EPVS常见于基底节区、皮质下白质、中脑及海马,其中基底节区、半卵圆中心、中脑为EPVS的3个特征性的部位[20]。据此,EPVS分为三型:(1)Ⅰ型EPVS,沿豆纹动脉经前穿质进入基底节区;(2)Ⅱ型EPVS,沿髓质动脉进入大脑半球灰质并延伸到皮质下白质;(3)Ⅲ型EPVS,沿大脑后动脉的穿通支进入中脑。

由于其分布部位差异,EPVS在MRI不同切面上形状不一,表现为边界清晰、圆形、卵圆形或线状的结构,一般最大直径<3 mm;信号与脑脊液类似,无占位及增强效应。

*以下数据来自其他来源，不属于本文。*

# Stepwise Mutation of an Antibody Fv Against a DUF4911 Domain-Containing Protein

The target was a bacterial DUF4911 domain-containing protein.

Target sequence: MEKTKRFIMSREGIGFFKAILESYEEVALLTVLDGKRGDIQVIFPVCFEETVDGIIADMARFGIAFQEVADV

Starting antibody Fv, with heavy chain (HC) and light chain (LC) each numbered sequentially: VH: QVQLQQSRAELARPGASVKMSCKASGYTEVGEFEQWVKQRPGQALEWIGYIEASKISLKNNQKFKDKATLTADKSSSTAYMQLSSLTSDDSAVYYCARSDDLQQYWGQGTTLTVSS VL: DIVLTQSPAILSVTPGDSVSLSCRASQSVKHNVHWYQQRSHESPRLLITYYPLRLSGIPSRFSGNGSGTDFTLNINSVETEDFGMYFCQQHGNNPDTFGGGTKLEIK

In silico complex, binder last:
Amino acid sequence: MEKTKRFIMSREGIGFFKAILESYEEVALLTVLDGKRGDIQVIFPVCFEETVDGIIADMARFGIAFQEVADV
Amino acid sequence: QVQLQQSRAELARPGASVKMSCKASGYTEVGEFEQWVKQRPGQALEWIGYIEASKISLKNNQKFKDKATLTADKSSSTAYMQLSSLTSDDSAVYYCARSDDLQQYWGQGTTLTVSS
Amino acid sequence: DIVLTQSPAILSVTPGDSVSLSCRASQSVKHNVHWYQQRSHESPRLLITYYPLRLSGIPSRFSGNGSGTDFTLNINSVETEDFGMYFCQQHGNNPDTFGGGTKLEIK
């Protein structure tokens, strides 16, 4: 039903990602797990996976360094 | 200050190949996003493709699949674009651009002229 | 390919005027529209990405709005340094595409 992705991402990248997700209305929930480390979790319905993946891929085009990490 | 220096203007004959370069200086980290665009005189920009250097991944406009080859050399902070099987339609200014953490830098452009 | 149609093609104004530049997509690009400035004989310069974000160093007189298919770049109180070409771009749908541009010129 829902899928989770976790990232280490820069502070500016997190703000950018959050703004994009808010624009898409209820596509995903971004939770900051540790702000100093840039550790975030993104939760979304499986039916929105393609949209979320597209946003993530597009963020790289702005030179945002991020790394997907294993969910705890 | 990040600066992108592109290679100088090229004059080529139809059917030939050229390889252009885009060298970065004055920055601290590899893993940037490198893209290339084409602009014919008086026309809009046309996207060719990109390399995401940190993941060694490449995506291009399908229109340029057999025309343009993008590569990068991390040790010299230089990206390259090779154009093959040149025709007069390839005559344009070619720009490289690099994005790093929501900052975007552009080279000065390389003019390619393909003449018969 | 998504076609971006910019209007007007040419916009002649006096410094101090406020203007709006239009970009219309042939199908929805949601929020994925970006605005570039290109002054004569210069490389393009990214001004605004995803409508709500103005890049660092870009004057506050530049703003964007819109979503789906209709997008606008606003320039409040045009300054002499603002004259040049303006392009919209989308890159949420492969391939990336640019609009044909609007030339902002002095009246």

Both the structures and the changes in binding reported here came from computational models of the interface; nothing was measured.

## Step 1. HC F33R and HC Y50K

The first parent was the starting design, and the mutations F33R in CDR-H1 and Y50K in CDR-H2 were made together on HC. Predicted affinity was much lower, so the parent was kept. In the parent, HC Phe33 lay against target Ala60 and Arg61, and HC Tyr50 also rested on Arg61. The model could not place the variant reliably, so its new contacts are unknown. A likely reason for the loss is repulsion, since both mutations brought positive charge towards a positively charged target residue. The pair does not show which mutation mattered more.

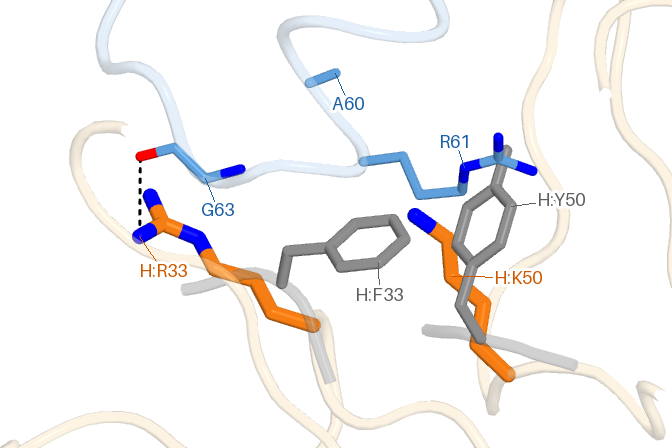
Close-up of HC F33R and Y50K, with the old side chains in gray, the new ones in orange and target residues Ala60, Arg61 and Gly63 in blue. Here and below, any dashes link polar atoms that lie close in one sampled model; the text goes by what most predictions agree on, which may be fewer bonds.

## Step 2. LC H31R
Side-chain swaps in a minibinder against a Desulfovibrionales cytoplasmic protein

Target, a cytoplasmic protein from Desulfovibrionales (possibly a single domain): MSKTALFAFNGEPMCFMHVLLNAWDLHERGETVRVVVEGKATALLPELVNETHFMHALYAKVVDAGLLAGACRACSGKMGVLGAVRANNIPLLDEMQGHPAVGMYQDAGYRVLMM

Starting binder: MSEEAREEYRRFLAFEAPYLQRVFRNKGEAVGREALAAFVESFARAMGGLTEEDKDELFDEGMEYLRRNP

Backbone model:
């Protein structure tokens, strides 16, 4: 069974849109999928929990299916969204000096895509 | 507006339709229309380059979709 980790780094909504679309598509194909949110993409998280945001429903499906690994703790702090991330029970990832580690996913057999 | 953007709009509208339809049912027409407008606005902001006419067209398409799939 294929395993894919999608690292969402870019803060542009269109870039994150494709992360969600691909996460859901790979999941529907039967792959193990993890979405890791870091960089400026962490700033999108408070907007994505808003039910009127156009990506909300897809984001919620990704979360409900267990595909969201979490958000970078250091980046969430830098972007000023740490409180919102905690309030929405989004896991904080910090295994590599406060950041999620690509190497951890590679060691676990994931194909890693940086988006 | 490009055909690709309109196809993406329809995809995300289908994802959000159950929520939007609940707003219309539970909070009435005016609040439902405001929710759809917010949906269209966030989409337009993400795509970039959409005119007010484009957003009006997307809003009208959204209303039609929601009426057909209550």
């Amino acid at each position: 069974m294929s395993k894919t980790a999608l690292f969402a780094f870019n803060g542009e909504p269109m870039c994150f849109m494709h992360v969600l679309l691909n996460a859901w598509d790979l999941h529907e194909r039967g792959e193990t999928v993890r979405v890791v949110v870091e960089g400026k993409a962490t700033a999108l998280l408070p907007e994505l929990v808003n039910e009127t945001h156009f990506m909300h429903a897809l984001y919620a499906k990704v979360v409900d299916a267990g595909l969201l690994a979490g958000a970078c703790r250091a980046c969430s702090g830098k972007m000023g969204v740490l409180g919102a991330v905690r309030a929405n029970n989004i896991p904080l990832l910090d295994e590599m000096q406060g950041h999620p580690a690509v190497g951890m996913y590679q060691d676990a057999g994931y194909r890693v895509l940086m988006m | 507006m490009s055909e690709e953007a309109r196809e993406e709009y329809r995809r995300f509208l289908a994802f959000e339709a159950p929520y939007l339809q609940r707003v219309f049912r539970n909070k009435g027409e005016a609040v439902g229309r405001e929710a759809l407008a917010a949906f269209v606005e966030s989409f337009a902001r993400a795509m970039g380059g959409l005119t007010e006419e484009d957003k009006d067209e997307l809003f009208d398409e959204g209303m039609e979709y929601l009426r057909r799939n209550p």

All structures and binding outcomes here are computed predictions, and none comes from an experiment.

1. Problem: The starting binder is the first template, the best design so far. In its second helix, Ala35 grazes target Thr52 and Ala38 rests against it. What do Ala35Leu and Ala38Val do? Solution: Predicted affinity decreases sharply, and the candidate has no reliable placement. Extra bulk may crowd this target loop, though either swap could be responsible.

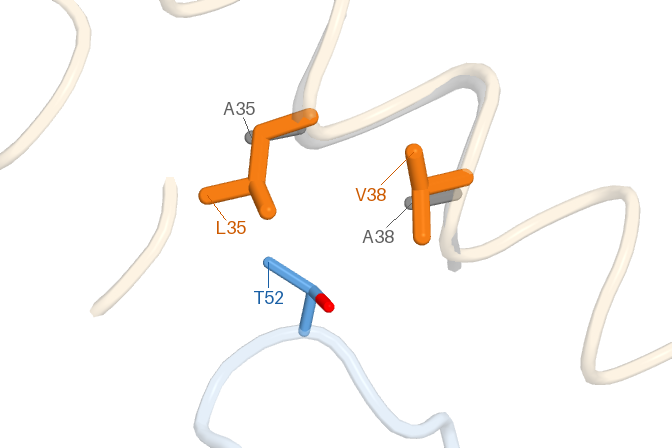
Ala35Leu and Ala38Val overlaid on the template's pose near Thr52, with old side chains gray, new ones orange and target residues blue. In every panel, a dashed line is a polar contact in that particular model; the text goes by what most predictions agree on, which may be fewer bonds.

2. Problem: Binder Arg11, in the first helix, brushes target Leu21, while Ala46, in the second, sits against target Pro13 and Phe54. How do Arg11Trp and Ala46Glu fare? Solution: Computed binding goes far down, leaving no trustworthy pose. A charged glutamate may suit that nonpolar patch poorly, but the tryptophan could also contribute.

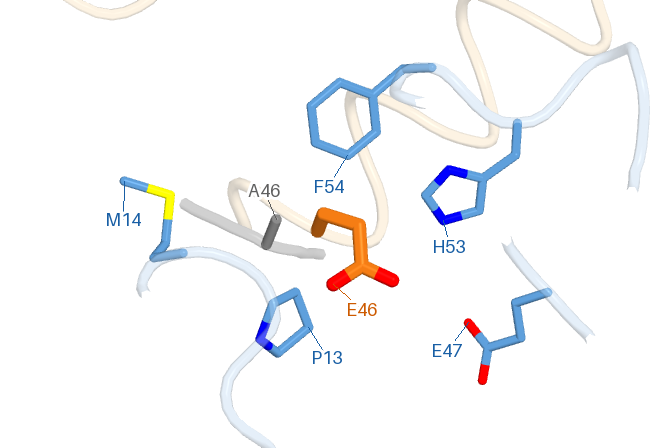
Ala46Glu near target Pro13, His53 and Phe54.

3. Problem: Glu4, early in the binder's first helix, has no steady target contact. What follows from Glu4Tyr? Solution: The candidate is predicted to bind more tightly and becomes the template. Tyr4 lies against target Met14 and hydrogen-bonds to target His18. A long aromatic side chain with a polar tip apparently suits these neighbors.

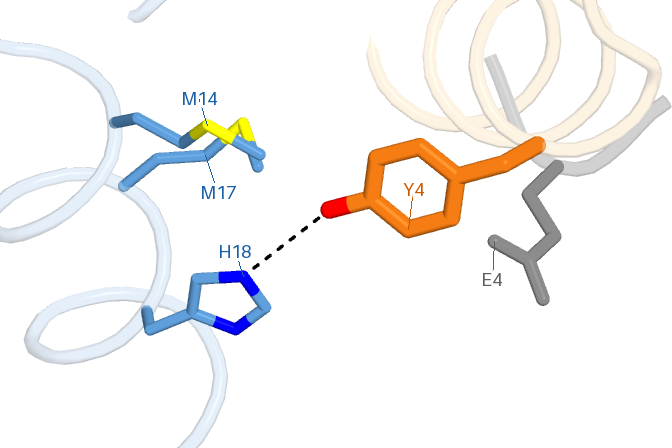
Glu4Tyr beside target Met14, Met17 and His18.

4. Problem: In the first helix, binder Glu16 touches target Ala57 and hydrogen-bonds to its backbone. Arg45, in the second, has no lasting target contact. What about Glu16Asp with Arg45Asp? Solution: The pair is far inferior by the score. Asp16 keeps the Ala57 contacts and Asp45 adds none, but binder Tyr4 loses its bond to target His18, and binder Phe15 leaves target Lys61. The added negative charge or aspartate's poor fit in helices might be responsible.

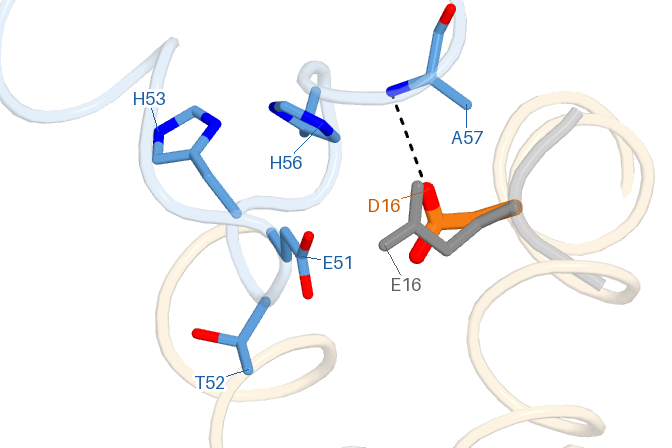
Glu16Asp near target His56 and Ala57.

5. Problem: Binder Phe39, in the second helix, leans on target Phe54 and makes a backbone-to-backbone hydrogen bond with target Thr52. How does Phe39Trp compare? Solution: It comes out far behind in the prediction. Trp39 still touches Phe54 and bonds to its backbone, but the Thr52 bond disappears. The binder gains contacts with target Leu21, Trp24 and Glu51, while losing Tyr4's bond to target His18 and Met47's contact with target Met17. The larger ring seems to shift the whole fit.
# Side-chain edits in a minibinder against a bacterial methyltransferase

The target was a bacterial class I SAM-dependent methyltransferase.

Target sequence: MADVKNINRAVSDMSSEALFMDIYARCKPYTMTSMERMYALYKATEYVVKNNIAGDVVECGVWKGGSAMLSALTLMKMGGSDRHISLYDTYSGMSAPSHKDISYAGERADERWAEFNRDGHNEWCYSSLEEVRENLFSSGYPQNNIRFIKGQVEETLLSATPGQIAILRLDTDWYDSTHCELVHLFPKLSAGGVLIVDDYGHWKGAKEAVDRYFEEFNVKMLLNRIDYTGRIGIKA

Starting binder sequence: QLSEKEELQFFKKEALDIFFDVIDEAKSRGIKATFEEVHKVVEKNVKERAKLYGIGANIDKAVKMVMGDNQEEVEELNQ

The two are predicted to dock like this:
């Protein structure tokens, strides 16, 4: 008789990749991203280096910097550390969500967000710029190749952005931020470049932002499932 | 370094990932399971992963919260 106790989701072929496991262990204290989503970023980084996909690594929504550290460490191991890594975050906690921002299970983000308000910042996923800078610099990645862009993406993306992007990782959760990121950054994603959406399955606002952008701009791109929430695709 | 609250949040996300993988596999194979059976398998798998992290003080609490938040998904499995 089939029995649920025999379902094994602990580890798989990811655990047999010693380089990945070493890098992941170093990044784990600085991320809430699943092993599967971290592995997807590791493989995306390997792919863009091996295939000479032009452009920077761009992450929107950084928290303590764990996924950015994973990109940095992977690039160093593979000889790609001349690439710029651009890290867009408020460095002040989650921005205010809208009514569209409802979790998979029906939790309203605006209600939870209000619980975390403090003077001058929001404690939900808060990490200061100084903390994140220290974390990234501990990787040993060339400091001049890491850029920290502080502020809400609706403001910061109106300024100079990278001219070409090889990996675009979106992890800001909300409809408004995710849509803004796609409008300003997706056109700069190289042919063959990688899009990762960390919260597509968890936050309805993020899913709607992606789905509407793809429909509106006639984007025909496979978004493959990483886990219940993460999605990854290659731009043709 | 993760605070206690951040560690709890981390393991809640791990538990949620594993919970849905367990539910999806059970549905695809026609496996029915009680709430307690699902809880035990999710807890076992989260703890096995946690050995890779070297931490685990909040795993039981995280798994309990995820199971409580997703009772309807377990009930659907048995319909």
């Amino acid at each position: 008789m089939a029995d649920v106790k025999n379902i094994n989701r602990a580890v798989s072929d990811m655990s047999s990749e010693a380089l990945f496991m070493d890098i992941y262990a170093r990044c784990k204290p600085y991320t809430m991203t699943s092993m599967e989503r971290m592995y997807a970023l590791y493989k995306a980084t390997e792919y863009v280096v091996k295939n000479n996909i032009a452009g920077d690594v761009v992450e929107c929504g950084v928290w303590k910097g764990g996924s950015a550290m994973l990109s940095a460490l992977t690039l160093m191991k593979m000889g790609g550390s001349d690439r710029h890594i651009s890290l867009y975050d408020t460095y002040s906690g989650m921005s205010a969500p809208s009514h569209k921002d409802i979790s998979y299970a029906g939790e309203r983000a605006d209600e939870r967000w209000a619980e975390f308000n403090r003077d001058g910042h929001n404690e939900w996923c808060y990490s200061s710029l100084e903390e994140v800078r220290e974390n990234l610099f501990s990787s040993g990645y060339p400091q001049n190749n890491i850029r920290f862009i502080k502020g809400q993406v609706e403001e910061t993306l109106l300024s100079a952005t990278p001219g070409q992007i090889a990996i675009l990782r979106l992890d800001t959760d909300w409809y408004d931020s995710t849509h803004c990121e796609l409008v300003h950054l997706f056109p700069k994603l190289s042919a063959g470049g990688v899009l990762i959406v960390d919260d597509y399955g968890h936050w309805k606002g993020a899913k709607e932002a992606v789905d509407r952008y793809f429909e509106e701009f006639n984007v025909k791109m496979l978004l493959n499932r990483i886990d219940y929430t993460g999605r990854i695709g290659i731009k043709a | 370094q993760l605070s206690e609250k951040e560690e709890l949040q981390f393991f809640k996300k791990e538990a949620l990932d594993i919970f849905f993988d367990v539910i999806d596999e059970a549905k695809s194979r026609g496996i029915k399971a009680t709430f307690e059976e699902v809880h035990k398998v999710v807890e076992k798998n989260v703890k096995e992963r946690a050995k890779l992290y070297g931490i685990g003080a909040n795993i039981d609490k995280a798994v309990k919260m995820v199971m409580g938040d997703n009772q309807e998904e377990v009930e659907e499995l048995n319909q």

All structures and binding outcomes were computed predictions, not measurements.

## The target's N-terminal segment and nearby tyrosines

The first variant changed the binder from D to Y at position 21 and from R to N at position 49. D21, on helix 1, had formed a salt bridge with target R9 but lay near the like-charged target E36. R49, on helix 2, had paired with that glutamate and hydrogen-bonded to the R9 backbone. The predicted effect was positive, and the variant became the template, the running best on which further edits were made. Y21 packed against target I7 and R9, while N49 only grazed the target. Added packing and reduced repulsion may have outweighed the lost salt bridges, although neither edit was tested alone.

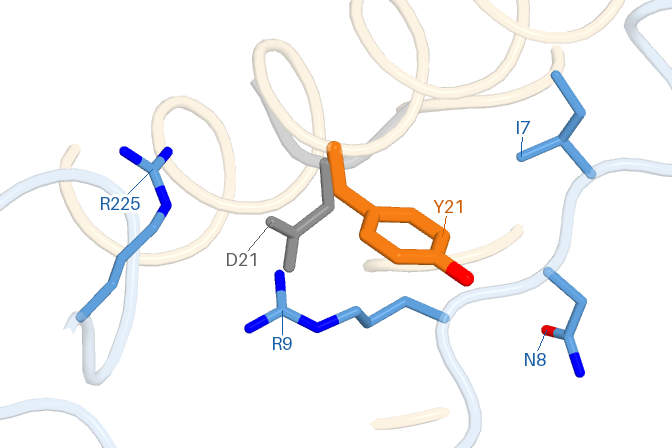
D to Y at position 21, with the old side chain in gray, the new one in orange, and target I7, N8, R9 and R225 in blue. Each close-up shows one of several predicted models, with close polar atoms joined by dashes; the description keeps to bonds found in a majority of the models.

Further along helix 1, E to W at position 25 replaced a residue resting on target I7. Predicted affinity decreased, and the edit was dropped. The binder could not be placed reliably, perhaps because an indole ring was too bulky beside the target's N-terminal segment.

在T1加权(T1 weighted imaging,T1WI)上呈低信号,T2加权(T2 weighted imaging,T2WI)上呈高信号,液体衰减翻转恢复序列(fluid-attenuated inversion recovery,FLAIR)上呈低信号,常与穿支动脉伴行[21]。因EPVS在T2WI上显著,故常在此序列上进行评估(图2)。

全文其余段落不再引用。